The central government has distributed 360 million yuan in relief funds to the disaster-hit areas on May 12 and 13, but such sums are wholly inadequate. More than 280 billion yuan has been spent by the government on the Olympic Games. Taxes on company profits, reduced from 33% to 25% last year, should be immediately increased to finance the disaster relief work and the massive reconstruction programme that will be needed in Sichuan and other affected regions.

Socialists and labour activists in China share the grief of the masses over this terrible disaster. But this does not mean we place confidence in this government to meet the crisis with the necessary policies. A grassroots’ and workers’ earthquake emergency programme is needed, to insure speculators and profiteers do not take advantage of food and other shortages to line their pockets! And in every such disaster – from Burma’s horrific cyclone, to the 2004 tsunami – the problem of corrupt officials misappropriating aid, either for financial gain or to further their own political ends is widespread. And not only the officialdom are to blame. In Sri Lanka, the state auditor general in September 2005 – nine months after the tsunami killed over 40,000 – noted that out of 1.16 billion dollars committed, only 13.5 percent had actually been spent. Aid workers awarded themselves huge salaries and excessive prices were charged for raw materials used in reconstruction work. All this, as the CWI in Sri Lanka explained, because the relief work was not under democratic control!

Democratic control

Such problems can only be prevented by the setting up of democratic committees in all earthquake-hit areas, to receive and distribute relief aid in a fair and non-profit making manner. Similar mass democratic structures are needed to prevent food price speculation. Already there are warnings in the state media of new inflation shocks, especially for food prices. April’s CPI figures rose again to 8.5%, following a small decrease in March. Food prices jumped 22.1% in April, and tens of millions of poor families are experiencing serious hardship.

This applies even more to the problem of rebuilding the devastated areas. Valid questions are already being aired on internet sites: Why were so many schools and hospitals wholly or partly collapsed, yet government offices fared much better? During the winter chaos in China, it was discovered that massive cheating in the construction sector, using faulty or substandard materials, exacerbated the collapse of the electrical power grid in many parts of southern China, especially in Guizhou province. Electrical power poles, built in the 1950s under the planned economy, proved to be far more resilient than poles built in the 1990s, which were found to have been manufactured without the legally required steel reinforcing bars, and consequently snapped, bringing down power lines. Corrupt building practices may also emerge as a contributory factor in this latest tragedy.
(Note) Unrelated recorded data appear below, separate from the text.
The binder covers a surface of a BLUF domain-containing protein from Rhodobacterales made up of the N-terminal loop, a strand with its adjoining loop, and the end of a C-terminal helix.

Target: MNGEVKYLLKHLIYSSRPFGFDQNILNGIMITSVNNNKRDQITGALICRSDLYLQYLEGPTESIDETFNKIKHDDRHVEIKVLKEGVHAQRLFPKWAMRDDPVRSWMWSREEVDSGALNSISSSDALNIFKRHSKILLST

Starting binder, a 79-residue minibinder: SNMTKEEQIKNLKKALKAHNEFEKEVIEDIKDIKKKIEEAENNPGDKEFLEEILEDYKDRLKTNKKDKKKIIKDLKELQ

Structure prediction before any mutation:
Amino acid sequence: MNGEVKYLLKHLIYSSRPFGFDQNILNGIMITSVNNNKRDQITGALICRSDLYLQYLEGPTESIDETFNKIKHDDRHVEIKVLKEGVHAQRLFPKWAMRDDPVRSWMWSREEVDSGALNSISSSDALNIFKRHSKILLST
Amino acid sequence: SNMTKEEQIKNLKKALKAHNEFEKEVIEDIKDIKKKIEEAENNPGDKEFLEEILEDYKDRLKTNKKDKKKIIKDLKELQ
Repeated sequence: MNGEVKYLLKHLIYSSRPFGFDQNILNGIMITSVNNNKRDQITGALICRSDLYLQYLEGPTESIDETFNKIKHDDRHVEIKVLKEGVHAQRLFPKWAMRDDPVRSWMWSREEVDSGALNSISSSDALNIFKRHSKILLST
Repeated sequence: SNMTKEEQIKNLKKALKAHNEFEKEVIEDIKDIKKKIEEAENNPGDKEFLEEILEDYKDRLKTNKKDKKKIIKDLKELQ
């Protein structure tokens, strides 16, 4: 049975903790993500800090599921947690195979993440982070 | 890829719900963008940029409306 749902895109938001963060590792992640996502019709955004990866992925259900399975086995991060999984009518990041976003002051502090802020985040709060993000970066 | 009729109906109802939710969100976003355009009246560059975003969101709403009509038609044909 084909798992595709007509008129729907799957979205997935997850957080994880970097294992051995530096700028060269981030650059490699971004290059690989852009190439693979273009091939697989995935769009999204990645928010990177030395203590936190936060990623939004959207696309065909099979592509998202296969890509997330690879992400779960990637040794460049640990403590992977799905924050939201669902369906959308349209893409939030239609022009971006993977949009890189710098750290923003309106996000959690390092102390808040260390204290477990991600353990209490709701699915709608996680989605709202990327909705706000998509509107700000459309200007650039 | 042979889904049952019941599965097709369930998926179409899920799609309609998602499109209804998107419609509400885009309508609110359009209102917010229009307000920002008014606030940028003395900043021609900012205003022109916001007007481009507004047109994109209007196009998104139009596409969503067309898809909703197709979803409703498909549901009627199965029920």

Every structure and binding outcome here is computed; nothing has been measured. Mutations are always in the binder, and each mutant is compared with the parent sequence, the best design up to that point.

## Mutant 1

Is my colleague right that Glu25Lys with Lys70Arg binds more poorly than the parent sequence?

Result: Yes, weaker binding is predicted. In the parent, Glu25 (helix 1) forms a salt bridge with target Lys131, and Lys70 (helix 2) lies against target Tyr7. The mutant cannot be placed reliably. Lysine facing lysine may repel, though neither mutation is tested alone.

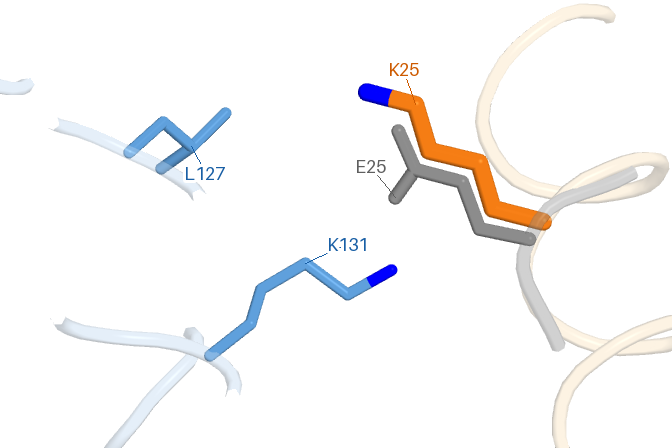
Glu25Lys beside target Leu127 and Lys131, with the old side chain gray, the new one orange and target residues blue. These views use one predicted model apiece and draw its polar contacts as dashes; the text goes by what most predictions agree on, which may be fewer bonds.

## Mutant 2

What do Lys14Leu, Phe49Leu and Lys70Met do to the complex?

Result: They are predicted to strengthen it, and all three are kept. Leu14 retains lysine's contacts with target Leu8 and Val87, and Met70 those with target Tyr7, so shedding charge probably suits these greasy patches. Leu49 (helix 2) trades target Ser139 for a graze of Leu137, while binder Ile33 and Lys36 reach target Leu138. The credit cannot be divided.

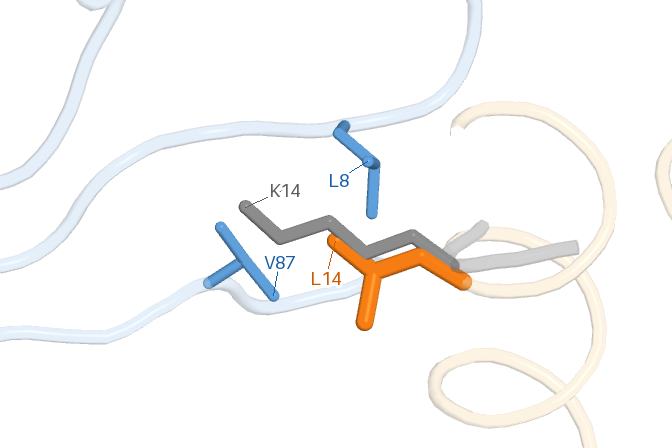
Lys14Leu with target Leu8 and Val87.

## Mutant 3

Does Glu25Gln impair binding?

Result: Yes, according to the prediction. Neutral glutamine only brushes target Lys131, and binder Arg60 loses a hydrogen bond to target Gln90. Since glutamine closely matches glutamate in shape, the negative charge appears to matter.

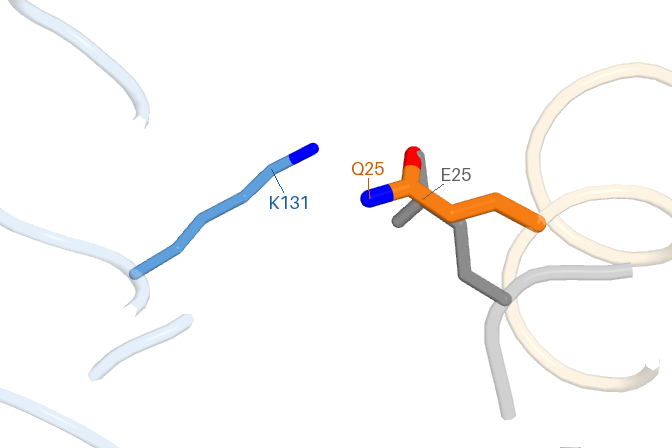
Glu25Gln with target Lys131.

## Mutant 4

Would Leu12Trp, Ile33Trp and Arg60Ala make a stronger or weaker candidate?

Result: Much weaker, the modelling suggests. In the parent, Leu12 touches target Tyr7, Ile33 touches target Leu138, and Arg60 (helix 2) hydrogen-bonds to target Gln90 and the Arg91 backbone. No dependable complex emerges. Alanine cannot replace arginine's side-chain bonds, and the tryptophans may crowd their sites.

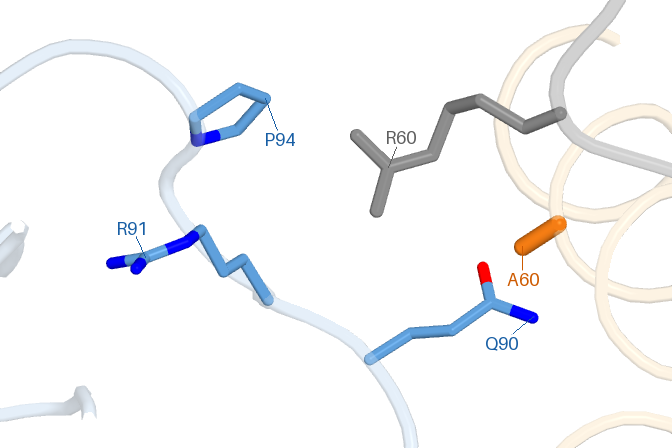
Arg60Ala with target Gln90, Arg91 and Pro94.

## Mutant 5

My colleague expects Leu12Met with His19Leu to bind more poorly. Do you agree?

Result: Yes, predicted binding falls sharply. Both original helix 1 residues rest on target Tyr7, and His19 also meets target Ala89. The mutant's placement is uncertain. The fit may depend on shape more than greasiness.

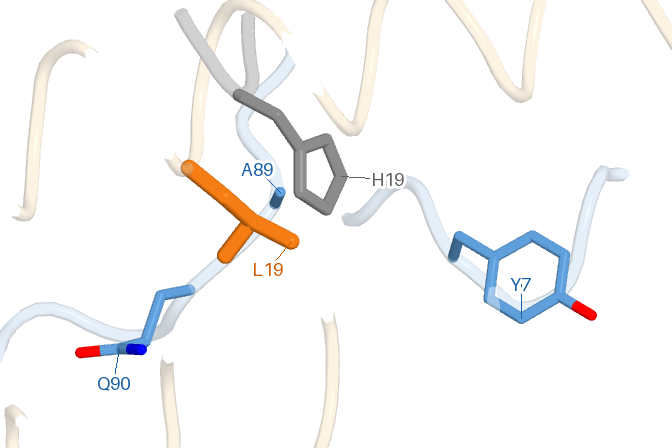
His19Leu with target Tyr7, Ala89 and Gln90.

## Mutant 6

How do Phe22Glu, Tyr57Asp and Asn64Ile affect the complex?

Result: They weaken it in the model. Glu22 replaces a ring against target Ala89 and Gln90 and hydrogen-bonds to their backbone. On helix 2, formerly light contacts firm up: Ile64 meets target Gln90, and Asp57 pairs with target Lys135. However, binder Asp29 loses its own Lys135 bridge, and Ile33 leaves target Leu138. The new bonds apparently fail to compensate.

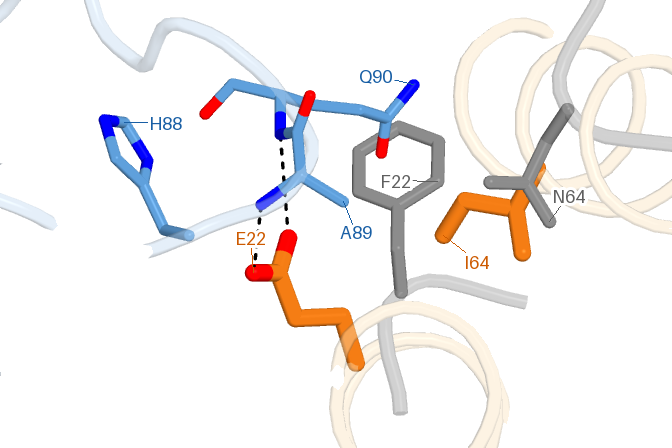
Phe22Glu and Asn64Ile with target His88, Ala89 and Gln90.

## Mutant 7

It is against this background that socialists and some other democracy activists in China are discussing and exploring the possibility of mobilising urgent relief contributions independently of the state agencies, relying on the spirit of generosity but also the untapped skills and initiative of working people, students and poor farmers. A workers’ and grassroots’ aid initiative is clearly sorely needed amid this terrible catastrophe, although it will unfortunately come up against huge problems of illegality and repression because the Chinese state fears all independent activity.